Trabalhadores com melhores salários aumentaram a renda

Os dados estão na Carta de Conjuntura do Ipea, que traz ainda as ocupações, setores e estados com maior rendimento

Uma parcela da população brasileira tem aumentado a renda mesmo no período de recessão: são aqueles com melhores rendimentos e maior qualificação. A constatação está na Carta de Conjuntura n° 32 do Ipea, publicada em 20/09 no Portal do Instituto e no blog da Carta de Conjuntura.

A análise desagregada do mercado de trabalho realizada pelo Grupo de Conjuntura do Ipea (Gecon), por meio de microdados da Pesquisa Nacional por Amostra de Domicílios Contínua (PNADC), mostra em detalhes a evolução da renda no Brasil, por setor, por tipo de ocupação e por estado.

“O rendimento real do decil superior da distribuição de renda subiu 2,4% nos últimos 12 meses”, informa o coordenador do Grupo de Conjuntura, José Ronaldo Souza Jr. Além desse grupo, que reúne 10% dos trabalhadores mais bem remunerados, apenas o trabalhador que ganha exatamente o salário mínimo não apresentou perda real de rendimento. A PNADC mostra que a redução nos salários reais foi pior em setores que exigem menor qualificação. Apesar disso, o índice de Gini dos rendimentos do trabalho manteve-se praticamente estável no período.

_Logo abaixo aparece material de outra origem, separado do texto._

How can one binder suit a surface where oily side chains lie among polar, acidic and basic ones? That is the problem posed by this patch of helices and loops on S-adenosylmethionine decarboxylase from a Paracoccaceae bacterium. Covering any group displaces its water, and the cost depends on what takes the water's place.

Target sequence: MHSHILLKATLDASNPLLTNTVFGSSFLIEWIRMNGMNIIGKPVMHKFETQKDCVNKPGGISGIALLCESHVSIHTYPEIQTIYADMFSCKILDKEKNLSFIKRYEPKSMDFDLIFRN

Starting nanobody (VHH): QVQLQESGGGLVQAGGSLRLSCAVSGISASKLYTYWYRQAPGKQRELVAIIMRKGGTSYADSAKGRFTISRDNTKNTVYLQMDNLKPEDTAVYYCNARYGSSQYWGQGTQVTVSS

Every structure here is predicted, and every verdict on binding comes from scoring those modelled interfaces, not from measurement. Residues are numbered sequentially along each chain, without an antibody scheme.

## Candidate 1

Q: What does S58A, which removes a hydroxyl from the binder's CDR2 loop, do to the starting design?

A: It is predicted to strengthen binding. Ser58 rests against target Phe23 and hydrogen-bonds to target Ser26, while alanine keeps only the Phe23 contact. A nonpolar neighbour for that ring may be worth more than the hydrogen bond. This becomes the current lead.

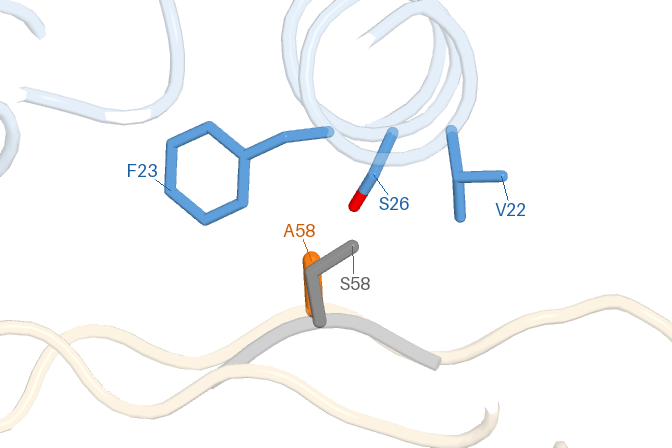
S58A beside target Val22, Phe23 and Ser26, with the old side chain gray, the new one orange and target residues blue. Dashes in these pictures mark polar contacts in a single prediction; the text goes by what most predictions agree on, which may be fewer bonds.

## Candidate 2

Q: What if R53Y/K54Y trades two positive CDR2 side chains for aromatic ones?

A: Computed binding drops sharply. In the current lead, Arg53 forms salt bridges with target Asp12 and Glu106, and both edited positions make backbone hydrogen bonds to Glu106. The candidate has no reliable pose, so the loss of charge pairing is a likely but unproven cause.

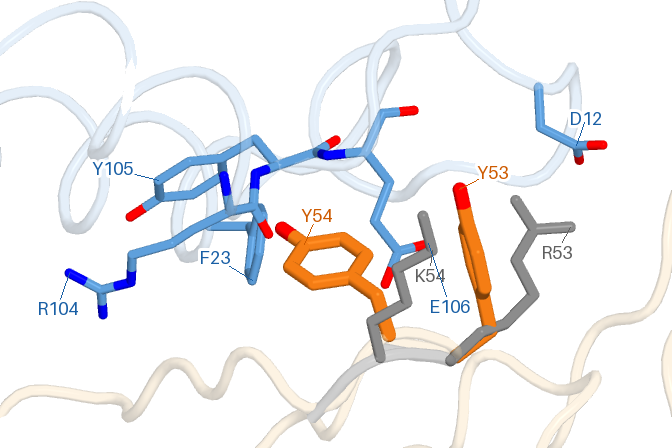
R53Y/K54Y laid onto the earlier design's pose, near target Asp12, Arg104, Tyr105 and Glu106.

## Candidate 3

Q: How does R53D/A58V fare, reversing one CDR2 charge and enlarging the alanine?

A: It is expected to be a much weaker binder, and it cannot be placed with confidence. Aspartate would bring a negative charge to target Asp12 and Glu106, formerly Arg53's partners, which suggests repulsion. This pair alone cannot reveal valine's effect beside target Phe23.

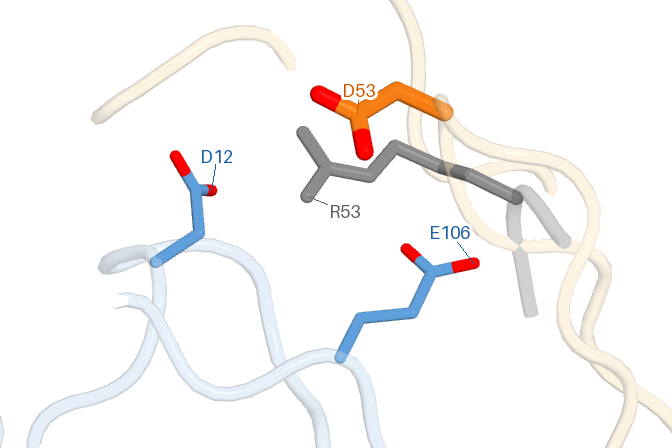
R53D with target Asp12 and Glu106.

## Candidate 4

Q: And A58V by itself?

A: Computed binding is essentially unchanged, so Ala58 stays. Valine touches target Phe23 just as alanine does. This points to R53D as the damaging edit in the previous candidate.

No trimestre que terminou em julho, o rendimento médio subiu ligeiramente, para R$ 1.985,00, uma melhora em relação ao segundo trimestre terminado em junho de 2016. Além disso, segundo a taxa de variação anual dos rendimentos reais por setor de atividade apurada nos últimos trimestres, apenas na construção houve uma manutenção da renda no período recente. Entre as ocupações que exigem ensino superior, os maiores rendimentos estão entre os médicos.

Já os estados com maior renda foram São Paulo, Rio de Janeiro, Rio Grande do Sul, além do Distrito Federal. Os que estão com nível de renda mais baixo são os do Nordeste, especialmente Maranhão, Ceará, Alagoas e Bahia, além do estado do Pará. Por sua vez, apenas seis estados mostraram crescimento na renda no último ano, com destaque para o Amapá, onde a renda cresceu 15% entre o segundo trimestre de 2015 e o mesmo período de 2016. Os demais estados foram Pará, Maranhão, Piauí, Sergipe e Rio de Janeiro. Por outro lado, as maiores quedas na renda (em torno de 7%, 8%) foram em Santa Catarina, São Paulo, Paraná, Bahia e Pernambuco.